- Aim of the task -
With the line that contains "structure tokens, strides" as the final line, return every line from the start of the data below exactly.

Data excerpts
■ ■ ■
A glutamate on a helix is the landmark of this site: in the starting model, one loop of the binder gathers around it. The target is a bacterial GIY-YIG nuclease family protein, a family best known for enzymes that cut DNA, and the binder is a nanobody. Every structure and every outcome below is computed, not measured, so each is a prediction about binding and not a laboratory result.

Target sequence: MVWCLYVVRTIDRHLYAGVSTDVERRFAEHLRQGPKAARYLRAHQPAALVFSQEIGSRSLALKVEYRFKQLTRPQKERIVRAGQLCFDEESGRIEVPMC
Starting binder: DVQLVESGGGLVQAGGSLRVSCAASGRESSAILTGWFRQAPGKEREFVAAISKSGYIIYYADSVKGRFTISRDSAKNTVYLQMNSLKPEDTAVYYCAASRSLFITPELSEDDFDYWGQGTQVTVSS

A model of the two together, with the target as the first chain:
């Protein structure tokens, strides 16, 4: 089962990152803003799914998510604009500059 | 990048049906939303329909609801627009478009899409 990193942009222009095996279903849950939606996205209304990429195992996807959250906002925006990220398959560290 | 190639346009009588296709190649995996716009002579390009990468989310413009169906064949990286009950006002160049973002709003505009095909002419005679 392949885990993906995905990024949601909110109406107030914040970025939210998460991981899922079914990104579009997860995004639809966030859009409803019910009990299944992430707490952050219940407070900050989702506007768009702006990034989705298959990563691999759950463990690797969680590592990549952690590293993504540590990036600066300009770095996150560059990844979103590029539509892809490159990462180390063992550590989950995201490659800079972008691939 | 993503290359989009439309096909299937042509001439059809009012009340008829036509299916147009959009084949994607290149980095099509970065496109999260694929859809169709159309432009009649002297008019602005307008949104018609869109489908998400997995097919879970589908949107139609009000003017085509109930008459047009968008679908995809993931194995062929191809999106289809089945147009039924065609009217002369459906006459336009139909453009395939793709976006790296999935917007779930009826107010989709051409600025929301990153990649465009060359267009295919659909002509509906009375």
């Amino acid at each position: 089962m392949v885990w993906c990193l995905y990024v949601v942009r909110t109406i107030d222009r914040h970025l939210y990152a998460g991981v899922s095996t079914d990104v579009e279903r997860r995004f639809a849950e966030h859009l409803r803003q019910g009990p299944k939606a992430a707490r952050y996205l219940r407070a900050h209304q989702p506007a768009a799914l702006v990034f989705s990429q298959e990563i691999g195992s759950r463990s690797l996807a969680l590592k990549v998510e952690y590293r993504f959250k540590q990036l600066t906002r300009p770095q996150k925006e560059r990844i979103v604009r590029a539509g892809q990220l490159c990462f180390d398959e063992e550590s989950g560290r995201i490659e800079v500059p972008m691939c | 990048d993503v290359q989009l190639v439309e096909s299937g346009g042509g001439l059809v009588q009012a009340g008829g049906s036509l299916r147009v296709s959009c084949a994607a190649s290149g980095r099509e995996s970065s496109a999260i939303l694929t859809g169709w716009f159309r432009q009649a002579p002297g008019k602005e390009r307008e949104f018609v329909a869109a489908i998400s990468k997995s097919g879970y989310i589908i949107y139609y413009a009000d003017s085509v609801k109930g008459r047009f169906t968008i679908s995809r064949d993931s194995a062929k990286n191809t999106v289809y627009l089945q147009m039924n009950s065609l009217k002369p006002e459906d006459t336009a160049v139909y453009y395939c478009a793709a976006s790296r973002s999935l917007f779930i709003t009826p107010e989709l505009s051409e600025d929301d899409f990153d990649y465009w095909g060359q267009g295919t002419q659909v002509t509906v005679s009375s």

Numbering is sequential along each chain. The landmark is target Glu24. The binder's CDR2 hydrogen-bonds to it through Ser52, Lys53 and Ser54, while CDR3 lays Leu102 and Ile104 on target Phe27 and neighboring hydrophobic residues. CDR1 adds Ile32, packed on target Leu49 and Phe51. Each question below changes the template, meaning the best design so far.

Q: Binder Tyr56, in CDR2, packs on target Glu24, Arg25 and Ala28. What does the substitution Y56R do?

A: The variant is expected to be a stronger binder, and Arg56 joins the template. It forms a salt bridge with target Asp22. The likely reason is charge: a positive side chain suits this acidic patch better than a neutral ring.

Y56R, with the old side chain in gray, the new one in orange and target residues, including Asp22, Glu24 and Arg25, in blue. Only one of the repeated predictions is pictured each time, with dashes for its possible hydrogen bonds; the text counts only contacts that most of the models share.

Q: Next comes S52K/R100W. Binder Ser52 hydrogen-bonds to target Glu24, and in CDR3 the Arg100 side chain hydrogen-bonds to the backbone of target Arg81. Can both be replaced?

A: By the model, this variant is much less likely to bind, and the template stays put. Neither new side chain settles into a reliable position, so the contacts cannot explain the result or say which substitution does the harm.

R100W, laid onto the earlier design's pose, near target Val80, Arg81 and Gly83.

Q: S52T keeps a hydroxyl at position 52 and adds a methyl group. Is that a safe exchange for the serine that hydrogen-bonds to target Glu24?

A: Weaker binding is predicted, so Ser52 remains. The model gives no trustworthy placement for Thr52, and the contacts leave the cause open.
■ ■ ■
- Solution to this exercise -
A glutamate on a helix is the landmark of this site: in the starting model, one loop of the binder gathers around it. The target is a bacterial GIY-YIG nuclease family protein, a family best known for enzymes that cut DNA, and the binder is a nanobody. Every structure and every outcome below is computed, not measured, so each is a prediction about binding and not a laboratory result.

Target sequence: MVWCLYVVRTIDRHLYAGVSTDVERRFAEHLRQGPKAARYLRAHQPAALVFSQEIGSRSLALKVEYRFKQLTRPQKERIVRAGQLCFDEESGRIEVPMC
Starting binder: DVQLVESGGGLVQAGGSLRVSCAASGRESSAILTGWFRQAPGKEREFVAAISKSGYIIYYADSVKGRFTISRDSAKNTVYLQMNSLKPEDTAVYYCAASRSLFITPELSEDDFDYWGQGTQVTVSS

A model of the two together, with the target as the first chain:
């Protein structure tokens, strides 16, 4: 089962990152803003799914998510604009500059 | 990048049906939303329909609801627009478009899409 990193942009222009095996279903849950939606996205209304990429195992996807959250906002925006990220398959560290 | 190639346009009588296709190649995996716009002579390009990468989310413009169906064949990286009950006002160049973002709003505009095909002419005679 392949885990993906995905990024949601909110109406107030914040970025939210998460991981899922079914990104579009997860995004639809966030859009409803019910009990299944992430707490952050219940407070900050989702506007768009702006990034989705298959990563691999759950463990690797969680590592990549952690590293993504540590990036600066300009770095996150560059990844979103590029539509892809490159990462180390063992550590989950995201490659800079972008691939 | 993503290359989009439309096909299937042509001439059809009012009340008829036509299916147009959009084949994607290149980095099509970065496109999260694929859809169709159309432009009649002297008019602005307008949104018609869109489908998400997995097919879970589908949107139609009000003017085509109930008459047009968008679908995809993931194995062929191809999106289809089945147009039924065609009217002369459906006459336009139909453009395939793709976006790296999935917007779930009826107010989709051409600025929301990153990649465009060359267009295919659909002509509906009375």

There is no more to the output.